¹ChemQuest, Delamere House, 1 Royal Crescent, Sandown, Isle of Wight, PO36 8LZ UK

²Centre for Molecular Design, University of Portsmouth, King Henry Building, King Henry I Street, Portsmouth, Hampshire, PO1 2DY, UK

³Celltech R&D Ltd., Granta Park, Great Abington, Cambridge, CB1 6GS, UK

⁴Amedis Pharmaceuticals Unit 209, Cambridge Science Park, Milton Road, Cambridge CB4 0GZ, UK

⁵De Novo Pharmaceuticals, Compass House, Vision Park, Histon, Cambridge, CB4 9ZR

Modern techniques in drug research, such as combinatorial chemistry and high throughput screening, are aimed at increasing the rate at which new “hits” are discovered and, therefore, the speed of delivery of new drugs to market.
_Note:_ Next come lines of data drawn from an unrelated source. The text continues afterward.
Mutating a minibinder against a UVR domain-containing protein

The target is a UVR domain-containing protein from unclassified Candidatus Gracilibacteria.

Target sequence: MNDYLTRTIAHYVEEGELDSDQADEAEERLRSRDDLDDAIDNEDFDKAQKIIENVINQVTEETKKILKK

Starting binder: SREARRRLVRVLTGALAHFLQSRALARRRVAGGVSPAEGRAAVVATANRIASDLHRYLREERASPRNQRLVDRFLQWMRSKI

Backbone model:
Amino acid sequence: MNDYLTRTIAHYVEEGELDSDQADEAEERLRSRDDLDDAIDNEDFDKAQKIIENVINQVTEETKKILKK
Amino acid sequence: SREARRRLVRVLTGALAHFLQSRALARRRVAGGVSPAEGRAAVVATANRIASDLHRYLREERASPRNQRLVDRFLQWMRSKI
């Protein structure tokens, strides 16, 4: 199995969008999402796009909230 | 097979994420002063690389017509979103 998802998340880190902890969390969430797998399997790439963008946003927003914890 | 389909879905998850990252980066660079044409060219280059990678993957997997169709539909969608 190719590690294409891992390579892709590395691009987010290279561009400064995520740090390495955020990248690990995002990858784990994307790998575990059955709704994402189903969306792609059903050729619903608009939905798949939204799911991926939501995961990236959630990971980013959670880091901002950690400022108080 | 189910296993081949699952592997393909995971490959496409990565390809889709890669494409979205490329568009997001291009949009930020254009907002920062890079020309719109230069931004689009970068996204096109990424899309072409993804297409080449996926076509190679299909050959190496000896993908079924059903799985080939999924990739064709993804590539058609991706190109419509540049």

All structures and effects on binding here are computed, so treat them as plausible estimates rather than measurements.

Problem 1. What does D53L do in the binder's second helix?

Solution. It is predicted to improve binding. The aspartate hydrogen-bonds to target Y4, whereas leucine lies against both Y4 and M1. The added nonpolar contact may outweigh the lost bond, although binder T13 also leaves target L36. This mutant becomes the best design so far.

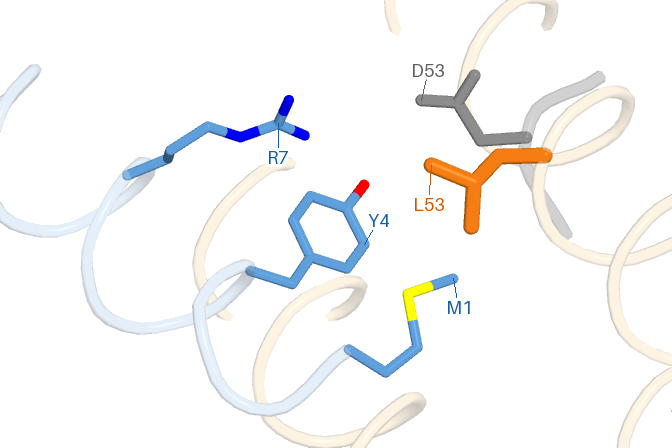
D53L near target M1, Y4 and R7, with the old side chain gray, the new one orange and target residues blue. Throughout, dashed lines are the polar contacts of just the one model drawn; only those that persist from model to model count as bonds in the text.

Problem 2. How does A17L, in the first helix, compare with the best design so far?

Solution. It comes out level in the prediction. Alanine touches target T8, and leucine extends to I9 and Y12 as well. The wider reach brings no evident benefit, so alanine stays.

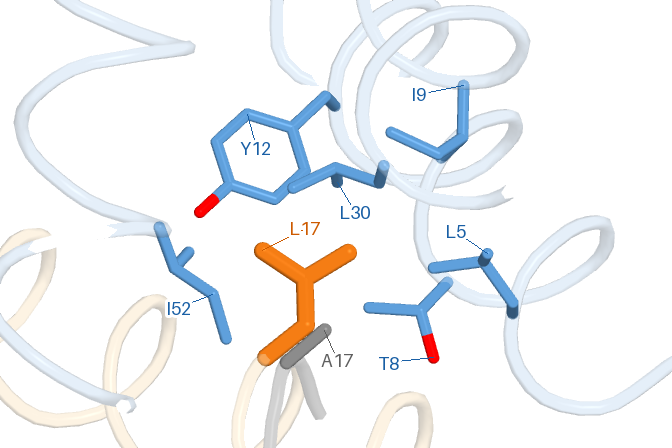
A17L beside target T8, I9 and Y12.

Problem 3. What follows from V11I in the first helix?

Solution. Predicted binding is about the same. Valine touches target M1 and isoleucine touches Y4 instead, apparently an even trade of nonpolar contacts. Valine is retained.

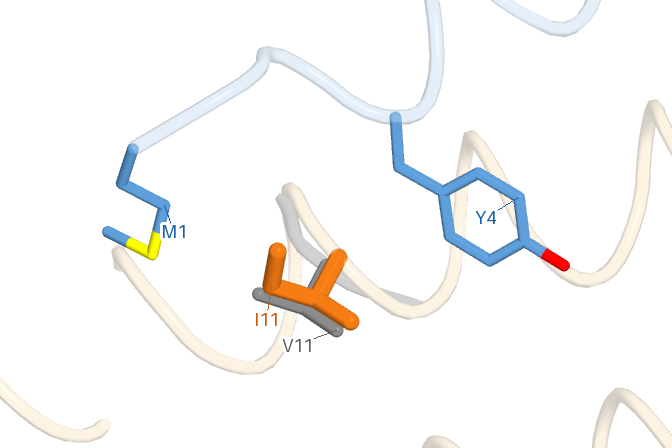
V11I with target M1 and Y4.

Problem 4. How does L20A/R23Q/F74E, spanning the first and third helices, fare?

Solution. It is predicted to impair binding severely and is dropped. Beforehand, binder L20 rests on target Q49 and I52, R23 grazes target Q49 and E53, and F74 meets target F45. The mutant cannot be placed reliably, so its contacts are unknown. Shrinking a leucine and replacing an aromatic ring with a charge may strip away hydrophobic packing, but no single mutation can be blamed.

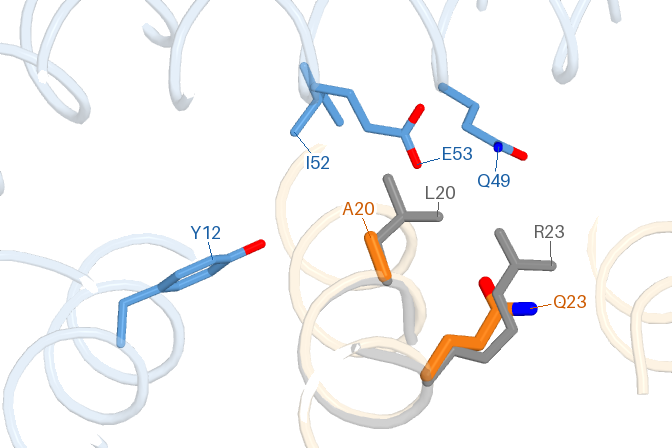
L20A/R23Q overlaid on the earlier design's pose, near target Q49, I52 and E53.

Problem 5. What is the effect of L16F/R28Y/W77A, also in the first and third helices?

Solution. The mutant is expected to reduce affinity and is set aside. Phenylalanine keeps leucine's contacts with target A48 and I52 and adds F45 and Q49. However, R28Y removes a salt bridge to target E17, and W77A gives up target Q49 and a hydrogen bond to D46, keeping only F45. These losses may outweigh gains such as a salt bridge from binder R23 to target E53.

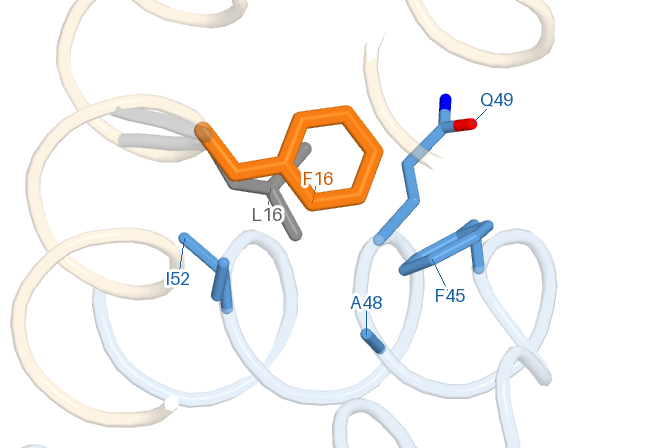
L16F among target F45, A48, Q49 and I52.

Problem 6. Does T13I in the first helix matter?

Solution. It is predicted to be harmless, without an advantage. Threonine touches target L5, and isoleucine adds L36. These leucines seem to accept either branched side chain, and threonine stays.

One of the problems in constructing combinatorial libraries or selecting compounds for purchase is the question of “drug likeness”. Much research has been directed at the creation of In Silico methods for the prediction of ADMET properties in order to avoid progressing otherwise promising candidates which will ultimately fail in development.

In addition to drug likeness, of course, there is also the matter of activity at a desired biological target. The MDDR database was used to provide compounds targeted against gene families and sets of randomly selected molecules. BCUT parameters were computed in order to characterize the structures. A series of neural networks, trained using consensus methods, identified over 80% of the compounds targeting a gene family. A number of other mathematical modeling methods including Bayesian neural networks have been used to study this problem and the results will be compared and discussed.